## [Data excerpts]
---*---

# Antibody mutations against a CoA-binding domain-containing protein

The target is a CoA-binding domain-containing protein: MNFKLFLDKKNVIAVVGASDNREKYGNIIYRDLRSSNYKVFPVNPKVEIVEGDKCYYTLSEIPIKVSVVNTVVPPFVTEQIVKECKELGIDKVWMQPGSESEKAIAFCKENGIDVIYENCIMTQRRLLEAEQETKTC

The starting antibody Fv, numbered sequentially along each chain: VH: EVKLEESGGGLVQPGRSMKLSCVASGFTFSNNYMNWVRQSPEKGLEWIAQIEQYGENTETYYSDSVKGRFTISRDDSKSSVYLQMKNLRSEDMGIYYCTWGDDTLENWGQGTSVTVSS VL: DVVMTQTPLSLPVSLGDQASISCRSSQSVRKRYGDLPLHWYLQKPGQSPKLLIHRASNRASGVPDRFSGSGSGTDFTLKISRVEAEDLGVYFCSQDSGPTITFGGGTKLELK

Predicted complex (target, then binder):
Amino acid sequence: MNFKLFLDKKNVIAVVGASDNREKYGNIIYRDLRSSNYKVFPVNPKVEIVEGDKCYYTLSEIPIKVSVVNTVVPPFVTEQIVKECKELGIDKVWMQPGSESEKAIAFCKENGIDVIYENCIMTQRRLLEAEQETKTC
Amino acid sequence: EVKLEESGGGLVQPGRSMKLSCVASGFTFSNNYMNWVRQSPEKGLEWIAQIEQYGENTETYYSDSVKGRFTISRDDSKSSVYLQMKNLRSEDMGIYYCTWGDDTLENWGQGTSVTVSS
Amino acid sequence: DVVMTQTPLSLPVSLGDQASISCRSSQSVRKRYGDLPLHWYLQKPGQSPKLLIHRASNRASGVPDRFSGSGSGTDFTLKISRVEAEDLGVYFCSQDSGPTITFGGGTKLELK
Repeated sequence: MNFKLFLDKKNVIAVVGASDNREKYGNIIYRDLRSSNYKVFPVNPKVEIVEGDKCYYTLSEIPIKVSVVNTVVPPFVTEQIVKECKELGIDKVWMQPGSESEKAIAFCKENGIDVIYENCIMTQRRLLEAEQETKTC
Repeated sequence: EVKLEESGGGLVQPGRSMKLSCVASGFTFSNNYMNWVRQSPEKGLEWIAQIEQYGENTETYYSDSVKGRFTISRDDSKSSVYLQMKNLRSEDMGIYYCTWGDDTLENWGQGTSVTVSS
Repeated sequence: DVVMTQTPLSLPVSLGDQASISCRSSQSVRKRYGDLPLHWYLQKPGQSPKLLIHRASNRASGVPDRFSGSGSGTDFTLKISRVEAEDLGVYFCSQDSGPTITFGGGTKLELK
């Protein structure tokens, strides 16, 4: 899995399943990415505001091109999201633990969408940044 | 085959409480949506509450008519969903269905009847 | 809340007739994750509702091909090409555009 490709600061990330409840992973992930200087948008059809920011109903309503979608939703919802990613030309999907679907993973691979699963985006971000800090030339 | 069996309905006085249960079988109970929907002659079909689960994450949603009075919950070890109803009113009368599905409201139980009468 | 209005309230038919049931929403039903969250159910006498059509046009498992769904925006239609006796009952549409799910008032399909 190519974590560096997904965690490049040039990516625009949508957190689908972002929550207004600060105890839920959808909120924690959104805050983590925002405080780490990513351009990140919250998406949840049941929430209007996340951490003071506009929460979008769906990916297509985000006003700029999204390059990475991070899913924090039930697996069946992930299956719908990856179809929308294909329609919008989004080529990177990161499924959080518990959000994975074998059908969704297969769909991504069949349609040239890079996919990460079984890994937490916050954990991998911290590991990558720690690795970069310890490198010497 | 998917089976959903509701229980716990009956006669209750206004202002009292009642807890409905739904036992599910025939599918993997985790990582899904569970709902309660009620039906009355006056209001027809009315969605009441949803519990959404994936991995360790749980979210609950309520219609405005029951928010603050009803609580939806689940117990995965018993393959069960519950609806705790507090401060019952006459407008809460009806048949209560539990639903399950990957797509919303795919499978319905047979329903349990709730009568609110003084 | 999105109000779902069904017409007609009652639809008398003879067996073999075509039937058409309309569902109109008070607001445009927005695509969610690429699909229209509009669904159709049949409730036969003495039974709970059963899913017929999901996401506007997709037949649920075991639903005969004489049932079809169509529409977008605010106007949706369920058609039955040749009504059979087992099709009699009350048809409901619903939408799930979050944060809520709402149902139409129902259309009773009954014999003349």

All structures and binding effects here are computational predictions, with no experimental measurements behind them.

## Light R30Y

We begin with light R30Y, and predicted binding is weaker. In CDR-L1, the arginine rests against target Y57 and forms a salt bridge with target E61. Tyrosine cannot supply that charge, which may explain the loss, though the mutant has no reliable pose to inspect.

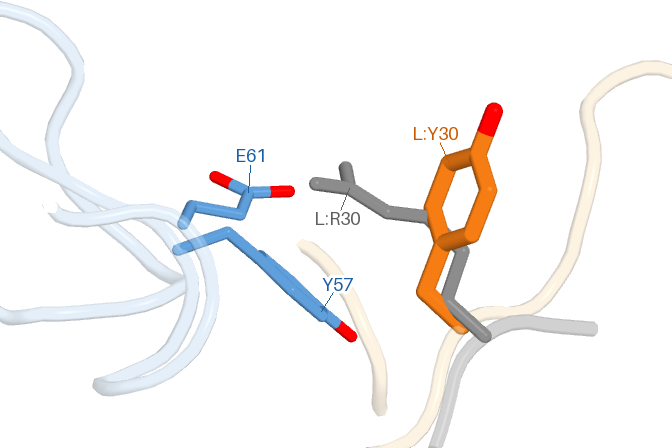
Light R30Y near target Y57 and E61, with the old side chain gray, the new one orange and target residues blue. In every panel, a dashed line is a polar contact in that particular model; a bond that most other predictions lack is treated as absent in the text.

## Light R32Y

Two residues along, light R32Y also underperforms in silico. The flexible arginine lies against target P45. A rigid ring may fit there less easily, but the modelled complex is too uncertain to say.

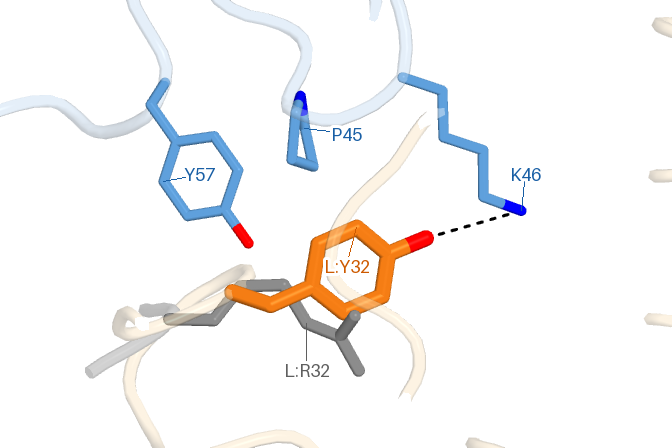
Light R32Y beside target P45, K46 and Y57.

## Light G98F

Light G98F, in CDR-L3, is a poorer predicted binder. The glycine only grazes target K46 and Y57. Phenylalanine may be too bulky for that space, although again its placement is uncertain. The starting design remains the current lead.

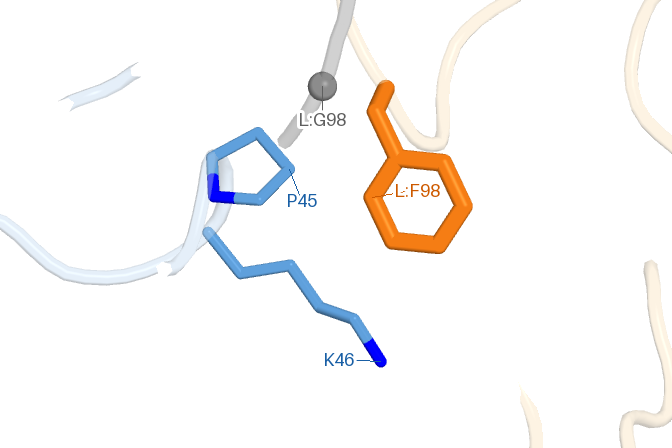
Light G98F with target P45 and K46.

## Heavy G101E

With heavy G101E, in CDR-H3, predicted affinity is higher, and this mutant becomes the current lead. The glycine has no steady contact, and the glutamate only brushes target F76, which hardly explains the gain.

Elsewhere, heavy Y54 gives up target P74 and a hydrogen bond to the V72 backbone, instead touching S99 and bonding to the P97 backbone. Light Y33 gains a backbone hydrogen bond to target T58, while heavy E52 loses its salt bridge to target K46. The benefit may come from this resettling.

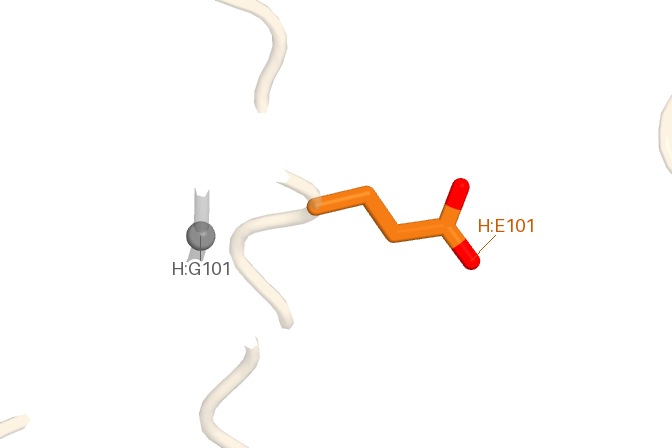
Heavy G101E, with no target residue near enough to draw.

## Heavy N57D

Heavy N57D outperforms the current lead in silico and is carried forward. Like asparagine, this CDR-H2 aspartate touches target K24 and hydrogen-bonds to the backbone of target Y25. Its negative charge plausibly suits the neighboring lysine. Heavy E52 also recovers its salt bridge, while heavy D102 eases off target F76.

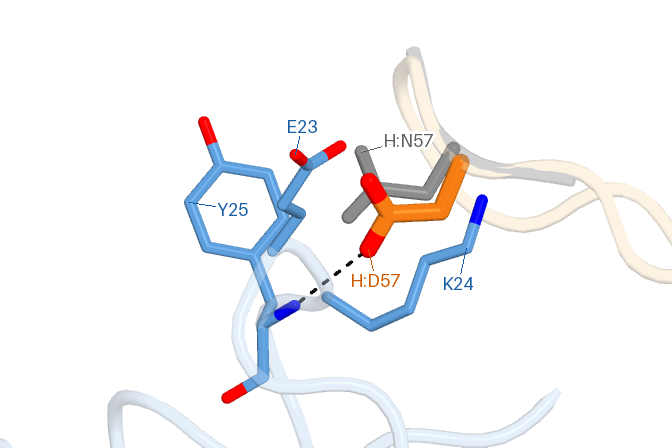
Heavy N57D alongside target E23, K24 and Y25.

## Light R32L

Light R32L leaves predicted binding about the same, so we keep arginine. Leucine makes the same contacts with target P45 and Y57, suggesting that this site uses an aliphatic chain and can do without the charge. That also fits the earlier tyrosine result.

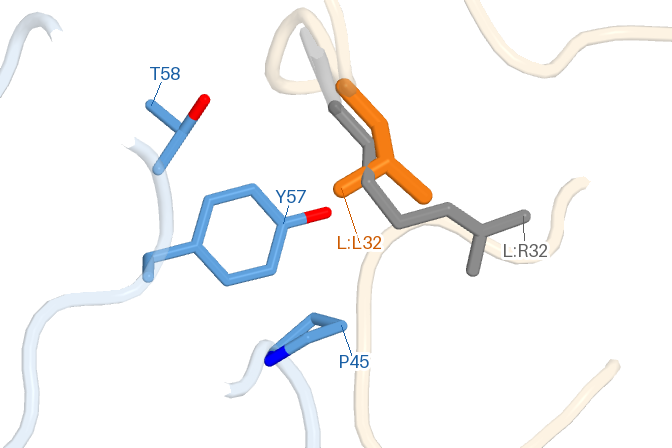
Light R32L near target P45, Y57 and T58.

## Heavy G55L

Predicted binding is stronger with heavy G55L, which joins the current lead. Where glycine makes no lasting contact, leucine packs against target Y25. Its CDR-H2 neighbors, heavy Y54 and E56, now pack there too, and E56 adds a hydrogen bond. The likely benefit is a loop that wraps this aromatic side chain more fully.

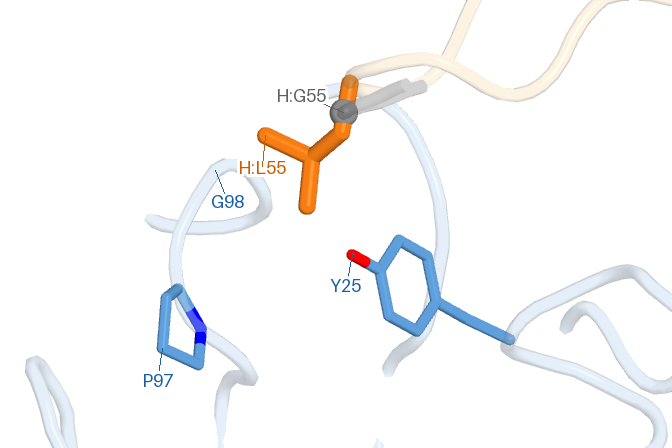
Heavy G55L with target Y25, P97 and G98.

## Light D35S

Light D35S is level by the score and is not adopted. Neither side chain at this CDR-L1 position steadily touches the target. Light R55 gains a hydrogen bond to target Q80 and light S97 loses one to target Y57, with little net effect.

---*---

Counting only the lines that include "arginine", state how many there are in the entries, and nothing else.

## [Finished task]
3